The passing of Ariel
Sharon, the war criminal-politician of Israel, is a grim reminder of the
continuing injustice and impoverishment of the brave Palestinian people under
conditions of racial apartheid and colonial enslavement in their own homeland,
now known as the Occupied Territories. Sharon literally got away with murder and
mayhem he unleashed against countless innocent civilians of Lebanon and
Palestine, thanks to the support of the worldly powers that sustained his
politics. Yet, he spent his last years of life in this very world in a
condition of “neither living nor dead” in which no worldly might
could be of any help or succour to him. In an article published in the Hindu Newspaper
(India) on January16, 2014, distinguished scholar Vijay Prashad points
out that the eulogising pabulum that greeted
Ariel Sharon’s death ignored his history as a harsh military leader with a
record of many atrocities.
We reproduce the Essay for the benefit of our readers:
The settlements, for Ariel Sharon, were an instrument to make life so
miserable for Palestinians that they would eventually quit the remainder of
their lands
Ariel Sharon (1928-2014) had slipped into a coma in 2006, as if too
embarrassed by his misdeeds to face the world for his remaining eight years. A veteran of the Haganah, one of the Jewish paramilitary battalions
that helped seize Palestine for Israel, Sharon became one of Israel’s best
known generals and then, later, one of its most powerful politicians. Allegations of atrocities had followed
Sharon from 1953 to his grave — including the more serious charge of war
crimes. Protected by the United States and the Europeans, Sharon never had
to face these charges in any international court. “It’s a shame that Sharon has gone
to his grave without facing justice for his role in Sabra and Shatila and other
abuses,” said Human Rights Watch’s Sarah Leah Whitson, referring
particularly to the Beirut massacre, in which fourteen hundred defenceless
Palestinians and Lebanese civilians were killed in 1982. “His passing,” Whitson said, “is another grim reminder that
years of virtual impunity for rights abuses have done nothing to bring
Israeli-Palestinian peace any closer.”
Sharon’s death was greeted with the typical pabulum — statements about
him as a man of peace, and as a great statesman. What was routinely ignored was his history as a harsh military leader
and the architect of the current, failed policy pursued by the Israeli
government to garrison their state, grind the Palestinians till they flee the
occupied territories and secure the region for a narrow vision of a Jewish
state. Words like “controversial” and the theme that Sharon had had a “change
of heart” to become a “man of peace” in his later years were used to paper over
Sharon’s atrocious record. In Palestine and Lebanon, two places most brutally
assaulted by Sharon, words of anger, not sadness, could be heard at Sharon’s
death — graffiti in Ramallah promised that Palestinians would “never forget”

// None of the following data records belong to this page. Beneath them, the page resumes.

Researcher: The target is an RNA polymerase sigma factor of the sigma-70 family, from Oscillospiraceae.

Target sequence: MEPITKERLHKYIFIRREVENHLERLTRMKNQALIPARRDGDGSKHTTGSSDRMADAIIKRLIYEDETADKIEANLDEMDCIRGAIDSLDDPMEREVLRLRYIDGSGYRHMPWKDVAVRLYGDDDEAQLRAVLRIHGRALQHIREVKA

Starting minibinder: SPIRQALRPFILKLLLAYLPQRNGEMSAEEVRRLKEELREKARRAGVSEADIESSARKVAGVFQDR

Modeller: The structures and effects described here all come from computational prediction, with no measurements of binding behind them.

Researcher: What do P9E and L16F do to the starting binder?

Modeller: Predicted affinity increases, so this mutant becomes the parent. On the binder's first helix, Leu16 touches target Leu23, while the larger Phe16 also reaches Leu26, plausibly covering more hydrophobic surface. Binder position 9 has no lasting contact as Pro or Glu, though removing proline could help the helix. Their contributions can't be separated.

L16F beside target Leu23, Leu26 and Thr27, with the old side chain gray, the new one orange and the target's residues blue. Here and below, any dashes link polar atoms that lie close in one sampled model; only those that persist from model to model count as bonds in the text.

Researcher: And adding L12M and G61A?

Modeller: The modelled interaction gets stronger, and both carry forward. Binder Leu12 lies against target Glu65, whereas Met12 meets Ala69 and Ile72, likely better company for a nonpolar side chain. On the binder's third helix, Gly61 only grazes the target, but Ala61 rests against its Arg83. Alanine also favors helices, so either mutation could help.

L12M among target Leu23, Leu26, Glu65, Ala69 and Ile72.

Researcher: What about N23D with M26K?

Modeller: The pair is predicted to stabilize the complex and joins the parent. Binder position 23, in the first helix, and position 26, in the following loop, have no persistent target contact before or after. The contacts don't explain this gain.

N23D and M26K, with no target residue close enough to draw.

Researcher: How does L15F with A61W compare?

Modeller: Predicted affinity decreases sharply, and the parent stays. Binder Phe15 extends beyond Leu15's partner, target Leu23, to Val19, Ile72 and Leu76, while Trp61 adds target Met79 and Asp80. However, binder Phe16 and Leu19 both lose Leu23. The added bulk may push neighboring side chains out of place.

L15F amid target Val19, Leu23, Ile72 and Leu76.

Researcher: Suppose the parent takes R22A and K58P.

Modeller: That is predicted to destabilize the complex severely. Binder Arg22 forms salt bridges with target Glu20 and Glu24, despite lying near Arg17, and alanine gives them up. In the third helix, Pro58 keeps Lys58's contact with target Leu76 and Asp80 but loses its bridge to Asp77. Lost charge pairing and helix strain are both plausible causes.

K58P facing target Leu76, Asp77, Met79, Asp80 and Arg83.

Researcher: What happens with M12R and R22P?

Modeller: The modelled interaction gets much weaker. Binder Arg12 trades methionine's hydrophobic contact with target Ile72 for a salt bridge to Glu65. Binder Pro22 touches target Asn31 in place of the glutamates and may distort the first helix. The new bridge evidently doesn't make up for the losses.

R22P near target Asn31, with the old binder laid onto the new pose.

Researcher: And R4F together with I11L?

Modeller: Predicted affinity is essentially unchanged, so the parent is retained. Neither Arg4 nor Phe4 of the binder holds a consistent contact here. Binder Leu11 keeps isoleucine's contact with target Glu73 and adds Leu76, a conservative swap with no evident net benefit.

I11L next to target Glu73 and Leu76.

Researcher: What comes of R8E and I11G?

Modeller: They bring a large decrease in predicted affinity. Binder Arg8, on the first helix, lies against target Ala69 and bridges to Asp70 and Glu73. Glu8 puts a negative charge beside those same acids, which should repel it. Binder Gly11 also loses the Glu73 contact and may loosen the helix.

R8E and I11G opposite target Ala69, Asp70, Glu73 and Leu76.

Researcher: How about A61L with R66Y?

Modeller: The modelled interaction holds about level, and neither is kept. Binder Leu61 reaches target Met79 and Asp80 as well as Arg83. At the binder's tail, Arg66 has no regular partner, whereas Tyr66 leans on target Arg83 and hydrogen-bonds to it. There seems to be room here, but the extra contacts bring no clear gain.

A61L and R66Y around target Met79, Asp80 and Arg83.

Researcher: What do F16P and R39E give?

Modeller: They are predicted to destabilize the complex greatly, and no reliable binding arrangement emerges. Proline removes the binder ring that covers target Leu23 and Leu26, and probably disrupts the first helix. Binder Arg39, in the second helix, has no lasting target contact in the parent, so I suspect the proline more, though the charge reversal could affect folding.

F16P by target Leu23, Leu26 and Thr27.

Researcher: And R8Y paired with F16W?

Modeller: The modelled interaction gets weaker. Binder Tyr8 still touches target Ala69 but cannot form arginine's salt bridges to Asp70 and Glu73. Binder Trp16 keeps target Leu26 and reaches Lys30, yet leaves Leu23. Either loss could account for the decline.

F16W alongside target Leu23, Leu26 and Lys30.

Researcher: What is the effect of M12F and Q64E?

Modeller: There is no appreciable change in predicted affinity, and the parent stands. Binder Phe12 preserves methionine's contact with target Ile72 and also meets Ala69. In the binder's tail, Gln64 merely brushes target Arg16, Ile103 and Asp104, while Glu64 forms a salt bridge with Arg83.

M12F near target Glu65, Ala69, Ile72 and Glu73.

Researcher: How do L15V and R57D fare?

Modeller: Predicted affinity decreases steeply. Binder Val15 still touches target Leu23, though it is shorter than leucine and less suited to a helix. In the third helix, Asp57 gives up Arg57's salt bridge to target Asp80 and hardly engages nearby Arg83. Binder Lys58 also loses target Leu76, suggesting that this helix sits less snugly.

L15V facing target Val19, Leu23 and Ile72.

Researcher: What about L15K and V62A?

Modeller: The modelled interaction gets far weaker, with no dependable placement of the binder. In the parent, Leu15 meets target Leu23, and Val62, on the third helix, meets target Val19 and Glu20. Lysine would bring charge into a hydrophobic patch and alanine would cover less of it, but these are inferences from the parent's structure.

what Sharon had done, while in Beirut older Palestinians honoured the names of
their dead relatives and friends that evening.
Ruthless, with impunity
Sharon’s record opened in 1953, when his Unit 101 went into the
Palestinian town of Qibya, detonated forty five civilian buildings (including
schools) and killed almost seventy civilians (half of them women and children).
In his aptly titled memoir, Warrior, Sharon reflected that “Qibya was to be a lesson.” His
ruthlessness was to send a message that “Jewish blood could no longer be shed.”

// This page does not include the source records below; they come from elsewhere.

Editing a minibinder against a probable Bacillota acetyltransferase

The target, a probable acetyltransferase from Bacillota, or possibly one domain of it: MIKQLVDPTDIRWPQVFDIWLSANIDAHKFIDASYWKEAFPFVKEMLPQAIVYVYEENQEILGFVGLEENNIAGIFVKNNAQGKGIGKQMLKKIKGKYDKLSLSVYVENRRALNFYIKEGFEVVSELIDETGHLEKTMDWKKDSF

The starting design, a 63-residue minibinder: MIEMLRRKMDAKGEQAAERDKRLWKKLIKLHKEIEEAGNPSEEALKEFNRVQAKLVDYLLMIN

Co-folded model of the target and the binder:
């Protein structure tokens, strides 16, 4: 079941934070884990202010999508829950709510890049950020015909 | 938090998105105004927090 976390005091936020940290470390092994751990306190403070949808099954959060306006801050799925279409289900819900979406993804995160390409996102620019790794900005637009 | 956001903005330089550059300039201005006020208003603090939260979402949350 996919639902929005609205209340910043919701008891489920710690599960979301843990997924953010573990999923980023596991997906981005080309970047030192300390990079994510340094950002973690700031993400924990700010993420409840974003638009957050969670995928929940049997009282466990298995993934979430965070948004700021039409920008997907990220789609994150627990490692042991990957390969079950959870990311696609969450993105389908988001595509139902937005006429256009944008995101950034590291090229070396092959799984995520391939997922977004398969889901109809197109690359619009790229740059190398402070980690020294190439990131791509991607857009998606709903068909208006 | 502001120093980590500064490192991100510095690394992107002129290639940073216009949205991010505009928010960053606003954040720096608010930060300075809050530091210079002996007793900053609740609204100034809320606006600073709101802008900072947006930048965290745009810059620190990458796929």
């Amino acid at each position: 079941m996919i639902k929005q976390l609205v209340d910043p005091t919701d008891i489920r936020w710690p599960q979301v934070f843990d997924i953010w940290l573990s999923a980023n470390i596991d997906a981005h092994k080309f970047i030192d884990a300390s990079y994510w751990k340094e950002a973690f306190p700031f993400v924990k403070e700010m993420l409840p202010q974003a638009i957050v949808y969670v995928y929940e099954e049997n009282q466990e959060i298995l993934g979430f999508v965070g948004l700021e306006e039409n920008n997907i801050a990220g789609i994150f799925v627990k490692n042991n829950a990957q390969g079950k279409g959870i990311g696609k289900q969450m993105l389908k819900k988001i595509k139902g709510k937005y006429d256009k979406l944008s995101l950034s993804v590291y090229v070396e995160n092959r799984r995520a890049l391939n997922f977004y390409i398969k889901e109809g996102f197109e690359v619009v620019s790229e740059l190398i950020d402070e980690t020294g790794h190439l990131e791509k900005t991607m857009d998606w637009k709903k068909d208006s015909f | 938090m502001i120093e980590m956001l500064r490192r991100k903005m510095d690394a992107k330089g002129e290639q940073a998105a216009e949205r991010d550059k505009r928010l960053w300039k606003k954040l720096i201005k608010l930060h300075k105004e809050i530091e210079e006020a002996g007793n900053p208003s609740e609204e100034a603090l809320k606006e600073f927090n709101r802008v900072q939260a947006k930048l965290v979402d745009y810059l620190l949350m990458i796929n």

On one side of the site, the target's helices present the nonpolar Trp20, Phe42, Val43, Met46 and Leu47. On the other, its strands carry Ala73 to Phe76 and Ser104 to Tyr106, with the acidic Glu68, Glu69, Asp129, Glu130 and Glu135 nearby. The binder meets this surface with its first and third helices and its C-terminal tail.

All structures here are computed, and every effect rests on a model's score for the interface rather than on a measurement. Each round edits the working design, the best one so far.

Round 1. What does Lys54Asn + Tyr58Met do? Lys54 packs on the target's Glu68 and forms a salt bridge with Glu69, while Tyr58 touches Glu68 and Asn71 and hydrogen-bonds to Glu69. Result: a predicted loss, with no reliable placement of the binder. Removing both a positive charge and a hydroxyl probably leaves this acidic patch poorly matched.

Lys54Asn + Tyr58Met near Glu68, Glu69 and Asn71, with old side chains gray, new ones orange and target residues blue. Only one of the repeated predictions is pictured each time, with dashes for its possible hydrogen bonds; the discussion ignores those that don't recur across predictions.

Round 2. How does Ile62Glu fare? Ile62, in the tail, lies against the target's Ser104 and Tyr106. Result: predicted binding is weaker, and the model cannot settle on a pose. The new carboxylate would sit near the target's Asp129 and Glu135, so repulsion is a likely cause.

The line from Qibya to the Palestinian camps of Sabra and Shatila in Beirut is not long. In 1982, Sharon would
oversee the massacre at those camps for which Israel’s Kahan Commission found
him “personally responsible” — the killing, according to Human Rights Watch, of
“infants, children, pregnant women, and the elderly, some of whose bodies were
found to have been mutilated”. When the victims’ families eventually brought a
case in the Belgian courts against Sharon, political pressure resulted in that
country’s parliament amending its laws to invalidate the case. Sharon was
untouchable.
When Sharon left the military, he helped found Likud, the right-wing party that would sweep to power in 1977.

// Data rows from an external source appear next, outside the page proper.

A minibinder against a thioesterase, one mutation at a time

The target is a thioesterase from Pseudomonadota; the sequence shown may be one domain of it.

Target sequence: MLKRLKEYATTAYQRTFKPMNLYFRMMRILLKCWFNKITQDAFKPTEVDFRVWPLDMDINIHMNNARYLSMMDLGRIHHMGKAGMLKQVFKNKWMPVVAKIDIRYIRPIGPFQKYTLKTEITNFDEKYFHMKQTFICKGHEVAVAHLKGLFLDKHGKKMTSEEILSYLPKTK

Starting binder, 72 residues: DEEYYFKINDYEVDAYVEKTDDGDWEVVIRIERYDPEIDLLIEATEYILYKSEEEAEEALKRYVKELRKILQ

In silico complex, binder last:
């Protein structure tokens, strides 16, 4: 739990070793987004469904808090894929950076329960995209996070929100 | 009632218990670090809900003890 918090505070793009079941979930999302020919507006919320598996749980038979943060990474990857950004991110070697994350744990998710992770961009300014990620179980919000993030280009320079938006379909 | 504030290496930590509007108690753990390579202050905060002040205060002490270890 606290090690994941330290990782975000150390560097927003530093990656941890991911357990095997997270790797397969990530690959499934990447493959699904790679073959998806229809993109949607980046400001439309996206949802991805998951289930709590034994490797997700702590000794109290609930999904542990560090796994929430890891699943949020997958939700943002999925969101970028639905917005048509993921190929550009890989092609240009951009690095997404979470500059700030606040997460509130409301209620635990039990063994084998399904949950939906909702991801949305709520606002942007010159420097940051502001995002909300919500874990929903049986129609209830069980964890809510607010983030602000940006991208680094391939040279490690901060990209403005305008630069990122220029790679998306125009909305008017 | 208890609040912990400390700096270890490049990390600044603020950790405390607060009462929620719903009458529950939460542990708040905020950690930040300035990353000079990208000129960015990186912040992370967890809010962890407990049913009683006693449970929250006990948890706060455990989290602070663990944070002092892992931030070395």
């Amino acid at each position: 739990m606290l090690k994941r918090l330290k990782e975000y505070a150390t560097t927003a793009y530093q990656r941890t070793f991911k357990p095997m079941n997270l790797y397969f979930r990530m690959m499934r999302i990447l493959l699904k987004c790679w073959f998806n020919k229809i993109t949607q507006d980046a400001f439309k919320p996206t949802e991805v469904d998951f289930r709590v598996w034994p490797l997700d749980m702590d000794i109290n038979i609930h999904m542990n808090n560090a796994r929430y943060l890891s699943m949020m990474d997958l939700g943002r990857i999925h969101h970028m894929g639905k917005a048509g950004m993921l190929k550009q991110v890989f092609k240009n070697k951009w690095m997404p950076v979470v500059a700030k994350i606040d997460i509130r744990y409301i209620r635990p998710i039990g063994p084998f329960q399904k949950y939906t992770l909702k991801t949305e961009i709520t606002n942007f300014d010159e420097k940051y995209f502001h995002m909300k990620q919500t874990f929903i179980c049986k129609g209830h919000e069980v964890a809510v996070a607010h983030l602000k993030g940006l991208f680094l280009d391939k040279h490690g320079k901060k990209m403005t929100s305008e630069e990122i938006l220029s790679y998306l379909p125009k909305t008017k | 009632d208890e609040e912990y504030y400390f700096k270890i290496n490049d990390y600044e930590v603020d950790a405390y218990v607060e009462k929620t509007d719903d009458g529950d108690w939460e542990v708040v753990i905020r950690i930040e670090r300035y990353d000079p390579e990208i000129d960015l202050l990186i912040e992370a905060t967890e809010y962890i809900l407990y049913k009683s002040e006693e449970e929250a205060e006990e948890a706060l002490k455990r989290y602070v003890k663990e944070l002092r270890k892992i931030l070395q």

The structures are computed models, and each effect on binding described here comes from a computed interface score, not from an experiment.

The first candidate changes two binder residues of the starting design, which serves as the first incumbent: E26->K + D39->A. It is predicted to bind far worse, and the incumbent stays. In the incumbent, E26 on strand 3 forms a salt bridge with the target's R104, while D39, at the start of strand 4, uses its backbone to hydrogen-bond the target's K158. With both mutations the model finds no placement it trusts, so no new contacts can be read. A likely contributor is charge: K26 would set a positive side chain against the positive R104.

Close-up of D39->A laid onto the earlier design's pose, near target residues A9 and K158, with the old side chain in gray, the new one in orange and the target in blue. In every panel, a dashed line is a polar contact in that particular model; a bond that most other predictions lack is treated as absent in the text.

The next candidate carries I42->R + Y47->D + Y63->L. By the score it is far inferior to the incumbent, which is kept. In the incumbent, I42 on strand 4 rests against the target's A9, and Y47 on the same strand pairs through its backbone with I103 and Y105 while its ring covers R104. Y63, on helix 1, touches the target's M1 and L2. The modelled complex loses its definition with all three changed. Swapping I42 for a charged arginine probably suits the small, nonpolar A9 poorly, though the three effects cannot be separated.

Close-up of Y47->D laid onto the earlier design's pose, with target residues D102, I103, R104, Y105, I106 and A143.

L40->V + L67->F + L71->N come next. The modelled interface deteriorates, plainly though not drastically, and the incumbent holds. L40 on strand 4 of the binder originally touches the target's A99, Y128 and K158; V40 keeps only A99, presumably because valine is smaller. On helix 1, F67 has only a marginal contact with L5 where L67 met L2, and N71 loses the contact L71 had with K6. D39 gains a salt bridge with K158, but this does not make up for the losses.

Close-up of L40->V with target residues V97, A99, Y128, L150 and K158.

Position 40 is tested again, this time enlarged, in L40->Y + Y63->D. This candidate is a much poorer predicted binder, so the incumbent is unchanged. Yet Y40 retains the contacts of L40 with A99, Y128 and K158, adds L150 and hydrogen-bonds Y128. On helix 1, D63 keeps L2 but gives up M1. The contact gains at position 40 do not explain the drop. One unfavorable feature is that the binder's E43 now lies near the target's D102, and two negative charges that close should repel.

Sharon took over the Agriculture portfolio, from where he designed the
settlement policy. Speaking of this policy, Sharon said in June 1979: “In
another year, settlement activity might be impossible. So we must act now — to
settle vigorously, quickly. First of all, to establish facts of foothold, and
then to beautify the settlements, plan them, expand them.” This was
done on land occupied by Israel in the 1967 War, and now settled in
contravention of Article 49 of the Fourth Geneva Convention. Hundreds of
thousands of Israeli settlers went forth under the protection of Sharon’s
armies. The Israeli state annexed more and more land, created boundary walls to
hem in the Palestinians and created freeways for the settlers alone that cut
off Palestinians from each other.
A profitable annexation
A U.N. fact-finding committee report from January 2013 described the end
point of Sharon’s plan to commandeer as much of the West Bank as possible (the
retreat from Gaza being a feint to distract from this more profitable
annexation). “The settlements are established and advanced through a system of total
segregation between the settlers and the rest of the population living in the
Occupied Palestinian Territory,” the report showed. “This
system of segregation is supported and facilitated by strict military and law
enforcement control to the detriment of the rights of the Palestinian people.”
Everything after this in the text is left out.